= Douglas Hooper =

English psychologist

Douglas Frederick Hooper FBPsS (27 June 1927 – 25 October 2010) was an English psychologist. He was the president of the British Association for Counselling and Psychotherapy (BACP) from 1986 to 1993.

==Early life and education==
Hooper was born in Kingston upon Thames, the youngest of William and Edith Hooper's four children. His father died when Douglas was two, and his mother sent his siblings to an orphanage, choosing to raise Douglas as an only child. He attended Sutton Grammar School for Boys until the age of 16, when he found work as a librarian.
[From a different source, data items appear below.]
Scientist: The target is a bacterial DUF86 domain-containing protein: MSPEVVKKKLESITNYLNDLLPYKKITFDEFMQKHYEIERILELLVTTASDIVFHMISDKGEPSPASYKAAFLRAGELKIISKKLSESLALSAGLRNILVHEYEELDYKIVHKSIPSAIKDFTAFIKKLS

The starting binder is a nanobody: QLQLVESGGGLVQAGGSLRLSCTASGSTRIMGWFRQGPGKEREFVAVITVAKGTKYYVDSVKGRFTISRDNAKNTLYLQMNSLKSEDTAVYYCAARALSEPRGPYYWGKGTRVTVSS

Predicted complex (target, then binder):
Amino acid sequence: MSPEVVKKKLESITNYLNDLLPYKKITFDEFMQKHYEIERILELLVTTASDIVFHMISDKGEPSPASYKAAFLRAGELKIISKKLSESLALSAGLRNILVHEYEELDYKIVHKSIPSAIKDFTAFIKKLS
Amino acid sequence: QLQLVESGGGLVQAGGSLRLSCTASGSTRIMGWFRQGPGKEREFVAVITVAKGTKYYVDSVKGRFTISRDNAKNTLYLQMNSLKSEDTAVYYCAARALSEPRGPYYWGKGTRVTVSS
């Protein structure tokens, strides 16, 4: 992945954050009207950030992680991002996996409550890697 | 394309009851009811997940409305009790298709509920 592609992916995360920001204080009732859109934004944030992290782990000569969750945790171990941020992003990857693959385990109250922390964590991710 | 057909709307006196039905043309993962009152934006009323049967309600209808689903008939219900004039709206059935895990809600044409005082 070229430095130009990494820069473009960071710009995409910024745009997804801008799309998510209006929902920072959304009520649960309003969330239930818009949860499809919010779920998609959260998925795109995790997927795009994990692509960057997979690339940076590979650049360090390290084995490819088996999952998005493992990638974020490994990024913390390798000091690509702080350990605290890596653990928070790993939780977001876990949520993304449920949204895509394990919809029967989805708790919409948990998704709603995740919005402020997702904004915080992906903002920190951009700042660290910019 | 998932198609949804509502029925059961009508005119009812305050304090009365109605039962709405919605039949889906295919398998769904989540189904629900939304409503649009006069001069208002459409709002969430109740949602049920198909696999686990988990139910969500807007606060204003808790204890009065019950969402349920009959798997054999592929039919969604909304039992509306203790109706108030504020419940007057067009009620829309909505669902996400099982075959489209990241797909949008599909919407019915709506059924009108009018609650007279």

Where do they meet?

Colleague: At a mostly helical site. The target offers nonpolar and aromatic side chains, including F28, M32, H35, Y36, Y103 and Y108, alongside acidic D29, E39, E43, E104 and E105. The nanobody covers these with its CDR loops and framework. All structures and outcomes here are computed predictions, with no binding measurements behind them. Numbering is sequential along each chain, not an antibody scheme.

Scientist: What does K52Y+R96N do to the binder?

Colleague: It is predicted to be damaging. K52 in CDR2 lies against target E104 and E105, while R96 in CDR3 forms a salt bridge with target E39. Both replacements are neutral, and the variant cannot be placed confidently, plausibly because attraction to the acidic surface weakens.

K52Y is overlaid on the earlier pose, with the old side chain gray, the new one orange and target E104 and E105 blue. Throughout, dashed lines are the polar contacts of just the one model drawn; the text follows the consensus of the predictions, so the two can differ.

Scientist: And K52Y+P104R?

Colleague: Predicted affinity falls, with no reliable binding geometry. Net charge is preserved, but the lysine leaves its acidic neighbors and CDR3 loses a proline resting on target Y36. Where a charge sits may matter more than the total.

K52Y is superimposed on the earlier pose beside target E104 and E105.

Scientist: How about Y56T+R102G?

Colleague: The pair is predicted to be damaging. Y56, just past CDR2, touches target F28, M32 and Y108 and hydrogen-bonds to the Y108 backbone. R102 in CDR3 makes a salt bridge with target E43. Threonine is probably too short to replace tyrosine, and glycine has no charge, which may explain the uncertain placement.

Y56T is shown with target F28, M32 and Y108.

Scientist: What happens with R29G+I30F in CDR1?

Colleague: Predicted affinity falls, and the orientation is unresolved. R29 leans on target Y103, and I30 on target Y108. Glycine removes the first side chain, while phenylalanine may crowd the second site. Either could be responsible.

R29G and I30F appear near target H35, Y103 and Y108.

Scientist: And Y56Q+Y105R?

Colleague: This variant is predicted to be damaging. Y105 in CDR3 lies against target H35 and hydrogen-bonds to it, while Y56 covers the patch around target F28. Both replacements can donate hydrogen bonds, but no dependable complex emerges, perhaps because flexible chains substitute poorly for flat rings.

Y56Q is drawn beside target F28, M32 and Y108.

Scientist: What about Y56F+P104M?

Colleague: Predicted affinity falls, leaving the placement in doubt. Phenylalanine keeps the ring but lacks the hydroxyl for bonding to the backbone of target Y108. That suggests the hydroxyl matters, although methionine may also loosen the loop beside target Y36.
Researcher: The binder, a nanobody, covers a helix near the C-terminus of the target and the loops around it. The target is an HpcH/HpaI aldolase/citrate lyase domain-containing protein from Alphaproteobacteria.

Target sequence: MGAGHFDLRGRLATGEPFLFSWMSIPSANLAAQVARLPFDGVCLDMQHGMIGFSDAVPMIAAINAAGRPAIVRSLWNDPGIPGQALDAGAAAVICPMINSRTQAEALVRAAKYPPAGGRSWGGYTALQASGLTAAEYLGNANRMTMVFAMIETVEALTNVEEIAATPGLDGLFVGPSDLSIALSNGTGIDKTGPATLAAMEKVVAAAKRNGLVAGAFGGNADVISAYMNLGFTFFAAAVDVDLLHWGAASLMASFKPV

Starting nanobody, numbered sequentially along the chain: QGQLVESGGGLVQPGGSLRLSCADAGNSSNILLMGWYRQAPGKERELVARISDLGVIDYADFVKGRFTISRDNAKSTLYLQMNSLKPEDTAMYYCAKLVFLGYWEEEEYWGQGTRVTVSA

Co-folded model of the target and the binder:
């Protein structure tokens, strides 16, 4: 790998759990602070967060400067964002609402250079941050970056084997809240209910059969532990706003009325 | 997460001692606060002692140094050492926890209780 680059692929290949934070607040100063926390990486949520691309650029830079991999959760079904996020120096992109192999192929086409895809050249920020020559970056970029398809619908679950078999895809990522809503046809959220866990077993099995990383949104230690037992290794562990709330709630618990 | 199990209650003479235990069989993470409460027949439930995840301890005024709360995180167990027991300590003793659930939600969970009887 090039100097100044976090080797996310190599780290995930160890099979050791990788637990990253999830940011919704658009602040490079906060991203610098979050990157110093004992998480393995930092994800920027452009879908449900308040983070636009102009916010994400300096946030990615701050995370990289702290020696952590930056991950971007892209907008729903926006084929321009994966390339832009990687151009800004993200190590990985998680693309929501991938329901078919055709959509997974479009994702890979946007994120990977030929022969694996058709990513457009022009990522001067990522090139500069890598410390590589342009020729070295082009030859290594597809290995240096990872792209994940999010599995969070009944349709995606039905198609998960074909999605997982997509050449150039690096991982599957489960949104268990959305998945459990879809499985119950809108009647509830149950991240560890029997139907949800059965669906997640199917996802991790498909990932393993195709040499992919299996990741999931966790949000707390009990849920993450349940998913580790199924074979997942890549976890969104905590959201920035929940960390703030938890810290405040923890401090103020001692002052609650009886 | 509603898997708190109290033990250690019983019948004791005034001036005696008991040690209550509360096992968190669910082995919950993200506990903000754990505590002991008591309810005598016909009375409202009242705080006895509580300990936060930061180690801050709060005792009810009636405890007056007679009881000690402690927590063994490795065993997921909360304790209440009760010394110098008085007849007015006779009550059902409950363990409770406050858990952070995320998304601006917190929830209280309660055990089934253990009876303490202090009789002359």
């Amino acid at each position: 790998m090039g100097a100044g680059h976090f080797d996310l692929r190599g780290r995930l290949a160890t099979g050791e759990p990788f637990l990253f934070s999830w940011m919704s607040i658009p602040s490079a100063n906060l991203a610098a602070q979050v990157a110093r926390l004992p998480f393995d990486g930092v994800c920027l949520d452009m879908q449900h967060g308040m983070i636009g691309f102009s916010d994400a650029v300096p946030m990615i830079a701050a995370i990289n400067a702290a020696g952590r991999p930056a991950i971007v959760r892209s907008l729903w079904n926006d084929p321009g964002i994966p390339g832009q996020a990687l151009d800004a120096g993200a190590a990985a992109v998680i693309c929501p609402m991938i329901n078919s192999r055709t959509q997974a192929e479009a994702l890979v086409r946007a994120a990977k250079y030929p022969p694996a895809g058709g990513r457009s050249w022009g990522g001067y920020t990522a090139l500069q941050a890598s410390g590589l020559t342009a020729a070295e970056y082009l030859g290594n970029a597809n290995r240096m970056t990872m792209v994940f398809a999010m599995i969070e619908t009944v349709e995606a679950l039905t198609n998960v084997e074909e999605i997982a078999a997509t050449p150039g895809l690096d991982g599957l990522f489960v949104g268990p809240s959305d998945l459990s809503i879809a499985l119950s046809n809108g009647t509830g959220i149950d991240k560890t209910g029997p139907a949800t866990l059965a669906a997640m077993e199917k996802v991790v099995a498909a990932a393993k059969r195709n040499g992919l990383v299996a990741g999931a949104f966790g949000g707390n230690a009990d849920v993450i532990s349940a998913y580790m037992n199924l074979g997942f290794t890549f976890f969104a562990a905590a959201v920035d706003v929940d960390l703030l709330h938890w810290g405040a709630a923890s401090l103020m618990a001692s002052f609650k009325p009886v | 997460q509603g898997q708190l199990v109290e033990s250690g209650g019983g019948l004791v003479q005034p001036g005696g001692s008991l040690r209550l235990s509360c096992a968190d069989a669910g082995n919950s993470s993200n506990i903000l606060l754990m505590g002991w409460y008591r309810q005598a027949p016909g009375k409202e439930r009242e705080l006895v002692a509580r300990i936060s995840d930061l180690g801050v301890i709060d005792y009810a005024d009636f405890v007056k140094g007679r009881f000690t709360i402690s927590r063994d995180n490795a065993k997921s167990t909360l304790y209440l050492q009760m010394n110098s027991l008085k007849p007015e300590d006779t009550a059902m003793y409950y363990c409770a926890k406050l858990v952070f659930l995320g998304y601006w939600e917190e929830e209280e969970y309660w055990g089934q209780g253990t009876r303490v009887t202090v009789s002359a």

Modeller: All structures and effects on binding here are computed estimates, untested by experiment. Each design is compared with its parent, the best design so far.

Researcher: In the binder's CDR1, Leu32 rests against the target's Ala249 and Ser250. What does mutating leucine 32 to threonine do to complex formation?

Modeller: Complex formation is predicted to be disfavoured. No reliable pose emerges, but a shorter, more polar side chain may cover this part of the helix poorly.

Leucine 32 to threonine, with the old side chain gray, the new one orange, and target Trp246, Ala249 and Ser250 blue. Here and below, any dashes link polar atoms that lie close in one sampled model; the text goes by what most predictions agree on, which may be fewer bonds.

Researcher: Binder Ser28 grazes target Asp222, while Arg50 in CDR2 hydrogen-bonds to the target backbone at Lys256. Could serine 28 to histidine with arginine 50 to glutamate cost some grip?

Hooper's national service was spent with the Royal Air Force. Upon his discharge, Hooper enrolled at Reading University to study psychology. He obtained a PhD in psychology from King's College, Cambridge, under the direction of Derek Russell Davis.

==Career==
During his doctoral studies, Hooper began working as a counsellor for the National Marriage Guidance Council. In 1960, the Tavistock Institute of Medical Psychology hired Hooper as a researcher. He left the position two years later to work with Gerald Caplan at Harvard Medical School. Hooper returned to England in 1964, accepting a lecturer position at the University of Bristol. He was named the chair of social work at the University of Hull in 1980, a post he held until retirement seven years later. Hooper then served as the president of BACP until 1993. Four years later, he was elected vice president of Relate, which had changed its name from the National Marriage Guidance Council in 1988.

==Personal life==
Hooper married his wife Mavis in 1950. They died in a car crash on 25 October 2010, survived by their three children.